### [EXERCISE REQUIREMENTS]
Write out the records beneath this line exactly as they appear, minus any images.

### [INFORMATION SUPPLIED]

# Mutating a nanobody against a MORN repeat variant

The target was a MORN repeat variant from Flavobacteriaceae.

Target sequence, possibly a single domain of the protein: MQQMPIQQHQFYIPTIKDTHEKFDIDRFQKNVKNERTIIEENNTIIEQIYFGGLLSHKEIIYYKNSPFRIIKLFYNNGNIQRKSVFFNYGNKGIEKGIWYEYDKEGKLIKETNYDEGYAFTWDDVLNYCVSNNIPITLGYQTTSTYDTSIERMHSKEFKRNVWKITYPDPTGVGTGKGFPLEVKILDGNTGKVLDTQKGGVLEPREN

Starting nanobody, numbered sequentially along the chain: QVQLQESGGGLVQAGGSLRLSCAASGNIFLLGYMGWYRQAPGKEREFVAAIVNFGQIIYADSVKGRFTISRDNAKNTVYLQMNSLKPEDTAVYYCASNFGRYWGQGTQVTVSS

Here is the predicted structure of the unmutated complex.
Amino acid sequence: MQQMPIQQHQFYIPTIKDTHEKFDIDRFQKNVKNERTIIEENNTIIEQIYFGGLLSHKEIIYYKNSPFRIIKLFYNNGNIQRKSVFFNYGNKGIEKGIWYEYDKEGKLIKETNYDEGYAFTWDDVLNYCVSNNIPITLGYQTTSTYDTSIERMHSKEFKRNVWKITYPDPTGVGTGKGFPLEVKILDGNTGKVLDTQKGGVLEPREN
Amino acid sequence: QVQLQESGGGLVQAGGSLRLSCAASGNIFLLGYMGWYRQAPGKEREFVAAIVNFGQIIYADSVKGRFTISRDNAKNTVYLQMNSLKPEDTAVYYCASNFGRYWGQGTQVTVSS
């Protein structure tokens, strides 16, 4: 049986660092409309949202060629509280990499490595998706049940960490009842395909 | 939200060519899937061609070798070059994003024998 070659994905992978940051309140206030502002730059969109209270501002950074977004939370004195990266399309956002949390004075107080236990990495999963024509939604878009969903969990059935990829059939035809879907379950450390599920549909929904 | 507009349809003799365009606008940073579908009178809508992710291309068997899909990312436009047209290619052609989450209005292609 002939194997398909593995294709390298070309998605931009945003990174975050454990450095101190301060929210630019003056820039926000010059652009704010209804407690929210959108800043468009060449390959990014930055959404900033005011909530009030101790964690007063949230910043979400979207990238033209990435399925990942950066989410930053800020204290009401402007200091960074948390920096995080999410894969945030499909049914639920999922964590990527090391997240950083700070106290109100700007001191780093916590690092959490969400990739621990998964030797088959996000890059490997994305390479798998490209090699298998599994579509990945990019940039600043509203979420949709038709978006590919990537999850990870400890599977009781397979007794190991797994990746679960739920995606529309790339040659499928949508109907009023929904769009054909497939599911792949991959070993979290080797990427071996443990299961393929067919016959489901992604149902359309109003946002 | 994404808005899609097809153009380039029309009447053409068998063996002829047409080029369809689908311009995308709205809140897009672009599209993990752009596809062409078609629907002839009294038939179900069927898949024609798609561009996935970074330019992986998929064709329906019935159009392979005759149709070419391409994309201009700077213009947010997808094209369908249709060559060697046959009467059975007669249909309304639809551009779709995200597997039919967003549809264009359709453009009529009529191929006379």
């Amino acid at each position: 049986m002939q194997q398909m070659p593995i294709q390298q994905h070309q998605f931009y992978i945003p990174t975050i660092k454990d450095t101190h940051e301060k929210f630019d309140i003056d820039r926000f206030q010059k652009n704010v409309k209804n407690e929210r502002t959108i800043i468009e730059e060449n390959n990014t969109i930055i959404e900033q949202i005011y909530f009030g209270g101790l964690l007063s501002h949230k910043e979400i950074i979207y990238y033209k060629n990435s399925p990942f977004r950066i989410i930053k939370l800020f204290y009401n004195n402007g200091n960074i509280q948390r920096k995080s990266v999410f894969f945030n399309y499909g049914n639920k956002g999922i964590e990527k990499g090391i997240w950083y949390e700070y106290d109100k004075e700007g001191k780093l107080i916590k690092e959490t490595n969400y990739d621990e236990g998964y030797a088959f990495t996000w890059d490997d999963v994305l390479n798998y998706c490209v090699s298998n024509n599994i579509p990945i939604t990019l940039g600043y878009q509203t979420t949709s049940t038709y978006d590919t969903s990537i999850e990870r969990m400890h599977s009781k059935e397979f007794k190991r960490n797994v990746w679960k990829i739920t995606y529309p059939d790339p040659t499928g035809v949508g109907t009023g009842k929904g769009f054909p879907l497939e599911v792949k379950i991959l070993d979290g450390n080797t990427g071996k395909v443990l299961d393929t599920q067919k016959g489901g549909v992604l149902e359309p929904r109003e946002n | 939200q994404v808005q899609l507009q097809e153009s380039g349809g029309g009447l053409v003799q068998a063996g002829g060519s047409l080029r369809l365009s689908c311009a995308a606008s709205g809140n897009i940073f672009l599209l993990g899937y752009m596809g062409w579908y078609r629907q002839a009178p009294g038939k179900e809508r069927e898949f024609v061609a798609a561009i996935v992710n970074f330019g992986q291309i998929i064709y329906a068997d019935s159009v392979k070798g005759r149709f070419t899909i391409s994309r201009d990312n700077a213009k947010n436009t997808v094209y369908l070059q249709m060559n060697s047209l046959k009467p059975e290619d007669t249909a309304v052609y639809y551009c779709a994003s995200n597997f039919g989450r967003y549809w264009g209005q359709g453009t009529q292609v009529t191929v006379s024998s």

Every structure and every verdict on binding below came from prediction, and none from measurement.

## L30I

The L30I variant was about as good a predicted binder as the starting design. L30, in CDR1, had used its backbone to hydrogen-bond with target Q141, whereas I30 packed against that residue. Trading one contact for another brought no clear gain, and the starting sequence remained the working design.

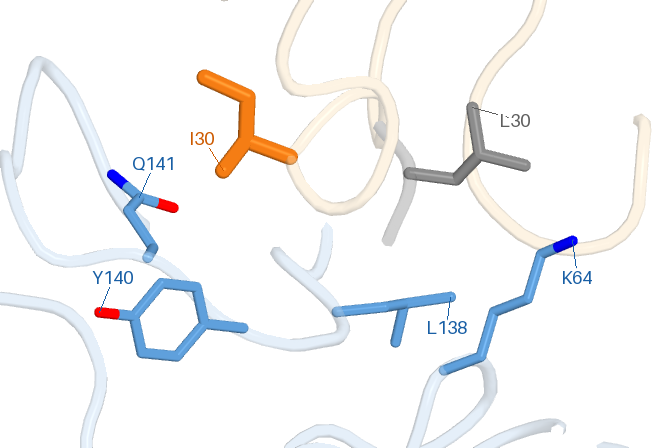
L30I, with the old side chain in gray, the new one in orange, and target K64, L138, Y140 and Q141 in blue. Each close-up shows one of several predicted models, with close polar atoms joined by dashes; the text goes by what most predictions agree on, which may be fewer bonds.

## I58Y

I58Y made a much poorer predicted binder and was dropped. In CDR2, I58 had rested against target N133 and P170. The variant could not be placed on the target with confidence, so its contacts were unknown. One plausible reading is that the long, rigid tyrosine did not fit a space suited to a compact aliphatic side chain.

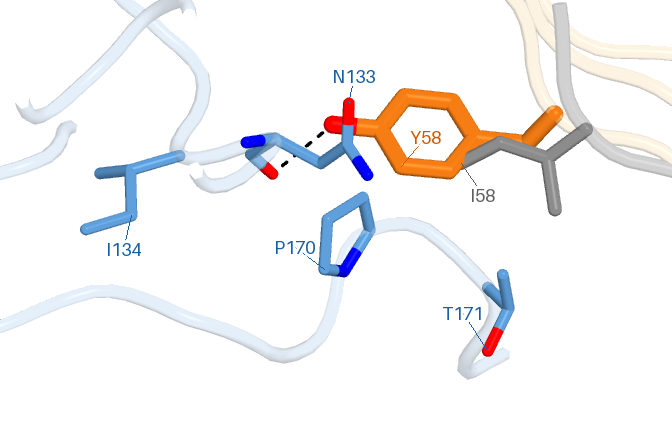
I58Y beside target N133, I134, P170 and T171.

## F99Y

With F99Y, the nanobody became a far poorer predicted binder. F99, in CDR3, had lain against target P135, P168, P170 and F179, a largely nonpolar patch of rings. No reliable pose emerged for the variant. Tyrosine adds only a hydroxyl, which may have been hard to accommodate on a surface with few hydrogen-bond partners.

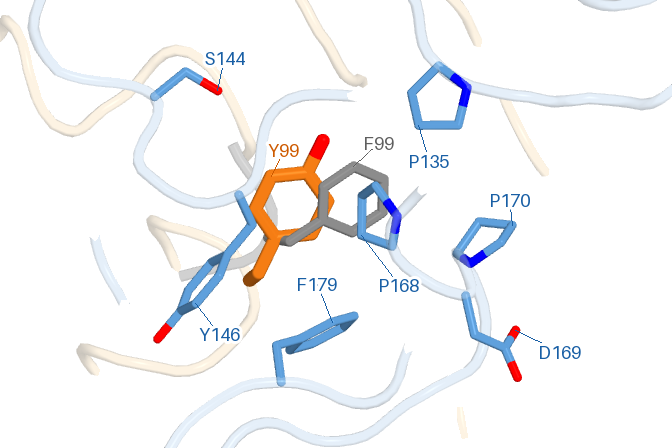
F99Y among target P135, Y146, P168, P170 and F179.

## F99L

### [SOLUTION TO THIS EXERCISE]
# Mutating a nanobody against a MORN repeat variant

The target was a MORN repeat variant from Flavobacteriaceae.

Target sequence, possibly a single domain of the protein: MQQMPIQQHQFYIPTIKDTHEKFDIDRFQKNVKNERTIIEENNTIIEQIYFGGLLSHKEIIYYKNSPFRIIKLFYNNGNIQRKSVFFNYGNKGIEKGIWYEYDKEGKLIKETNYDEGYAFTWDDVLNYCVSNNIPITLGYQTTSTYDTSIERMHSKEFKRNVWKITYPDPTGVGTGKGFPLEVKILDGNTGKVLDTQKGGVLEPREN

Starting nanobody, numbered sequentially along the chain: QVQLQESGGGLVQAGGSLRLSCAASGNIFLLGYMGWYRQAPGKEREFVAAIVNFGQIIYADSVKGRFTISRDNAKNTVYLQMNSLKPEDTAVYYCASNFGRYWGQGTQVTVSS

Here is the predicted structure of the unmutated complex.
Amino acid sequence: MQQMPIQQHQFYIPTIKDTHEKFDIDRFQKNVKNERTIIEENNTIIEQIYFGGLLSHKEIIYYKNSPFRIIKLFYNNGNIQRKSVFFNYGNKGIEKGIWYEYDKEGKLIKETNYDEGYAFTWDDVLNYCVSNNIPITLGYQTTSTYDTSIERMHSKEFKRNVWKITYPDPTGVGTGKGFPLEVKILDGNTGKVLDTQKGGVLEPREN
Amino acid sequence: QVQLQESGGGLVQAGGSLRLSCAASGNIFLLGYMGWYRQAPGKEREFVAAIVNFGQIIYADSVKGRFTISRDNAKNTVYLQMNSLKPEDTAVYYCASNFGRYWGQGTQVTVSS
């Protein structure tokens, strides 16, 4: 049986660092409309949202060629509280990499490595998706049940960490009842395909 | 939200060519899937061609070798070059994003024998 070659994905992978940051309140206030502002730059969109209270501002950074977004939370004195990266399309956002949390004075107080236990990495999963024509939604878009969903969990059935990829059939035809879907379950450390599920549909929904 | 507009349809003799365009606008940073579908009178809508992710291309068997899909990312436009047209290619052609989450209005292609 002939194997398909593995294709390298070309998605931009945003990174975050454990450095101190301060929210630019003056820039926000010059652009704010209804407690929210959108800043468009060449390959990014930055959404900033005011909530009030101790964690007063949230910043979400979207990238033209990435399925990942950066989410930053800020204290009401402007200091960074948390920096995080999410894969945030499909049914639920999922964590990527090391997240950083700070106290109100700007001191780093916590690092959490969400990739621990998964030797088959996000890059490997994305390479798998490209090699298998599994579509990945990019940039600043509203979420949709038709978006590919990537999850990870400890599977009781397979007794190991797994990746679960739920995606529309790339040659499928949508109907009023929904769009054909497939599911792949991959070993979290080797990427071996443990299961393929067919016959489901992604149902359309109003946002 | 994404808005899609097809153009380039029309009447053409068998063996002829047409080029369809689908311009995308709205809140897009672009599209993990752009596809062409078609629907002839009294038939179900069927898949024609798609561009996935970074330019992986998929064709329906019935159009392979005759149709070419391409994309201009700077213009947010997808094209369908249709060559060697046959009467059975007669249909309304639809551009779709995200597997039919967003549809264009359709453009009529009529191929006379």
């Amino acid at each position: 049986m002939q194997q398909m070659p593995i294709q390298q994905h070309q998605f931009y992978i945003p990174t975050i660092k454990d450095t101190h940051e301060k929210f630019d309140i003056d820039r926000f206030q010059k652009n704010v409309k209804n407690e929210r502002t959108i800043i468009e730059e060449n390959n990014t969109i930055i959404e900033q949202i005011y909530f009030g209270g101790l964690l007063s501002h949230k910043e979400i950074i979207y990238y033209k060629n990435s399925p990942f977004r950066i989410i930053k939370l800020f204290y009401n004195n402007g200091n960074i509280q948390r920096k995080s990266v999410f894969f945030n399309y499909g049914n639920k956002g999922i964590e990527k990499g090391i997240w950083y949390e700070y106290d109100k004075e700007g001191k780093l107080i916590k690092e959490t490595n969400y990739d621990e236990g998964y030797a088959f990495t996000w890059d490997d999963v994305l390479n798998y998706c490209v090699s298998n024509n599994i579509p990945i939604t990019l940039g600043y878009q509203t979420t949709s049940t038709y978006d590919t969903s990537i999850e990870r969990m400890h599977s009781k059935e397979f007794k190991r960490n797994v990746w679960k990829i739920t995606y529309p059939d790339p040659t499928g035809v949508g109907t009023g009842k929904g769009f054909p879907l497939e599911v792949k379950i991959l070993d979290g450390n080797t990427g071996k395909v443990l299961d393929t599920q067919k016959g489901g549909v992604l149902e359309p929904r109003e946002n | 939200q994404v808005q899609l507009q097809e153009s380039g349809g029309g009447l053409v003799q068998a063996g002829g060519s047409l080029r369809l365009s689908c311009a995308a606008s709205g809140n897009i940073f672009l599209l993990g899937y752009m596809g062409w579908y078609r629907q002839a009178p009294g038939k179900e809508r069927e898949f024609v061609a798609a561009i996935v992710n970074f330019g992986q291309i998929i064709y329906a068997d019935s159009v392979k070798g005759r149709f070419t899909i391409s994309r201009d990312n700077a213009k947010n436009t997808v094209y369908l070059q249709m060559n060697s047209l046959k009467p059975e290619d007669t249909a309304v052609y639809y551009c779709a994003s995200n597997f039919g989450r967003y549809w264009g209005q359709g453009t009529q292609v009529t191929v006379s024998s």

Every structure and every verdict on binding below came from prediction, and none from measurement.

## L30I

The L30I variant was about as good a predicted binder as the starting design. L30, in CDR1, had used its backbone to hydrogen-bond with target Q141, whereas I30 packed against that residue. Trading one contact for another brought no clear gain, and the starting sequence remained the working design.

L30I, with the old side chain in gray, the new one in orange, and target K64, L138, Y140 and Q141 in blue. Each close-up shows one of several predicted models, with close polar atoms joined by dashes; the text goes by what most predictions agree on, which may be fewer bonds.

## I58Y

I58Y made a much poorer predicted binder and was dropped. In CDR2, I58 had rested against target N133 and P170. The variant could not be placed on the target with confidence, so its contacts were unknown. One plausible reading is that the long, rigid tyrosine did not fit a space suited to a compact aliphatic side chain.

I58Y beside target N133, I134, P170 and T171.

## F99Y

With F99Y, the nanobody became a far poorer predicted binder. F99, in CDR3, had lain against target P135, P168, P170 and F179, a largely nonpolar patch of rings. No reliable pose emerged for the variant. Tyrosine adds only a hydroxyl, which may have been hard to accommodate on a surface with few hydrogen-bond partners.

F99Y among target P135, Y146, P168, P170 and F179.

## F99L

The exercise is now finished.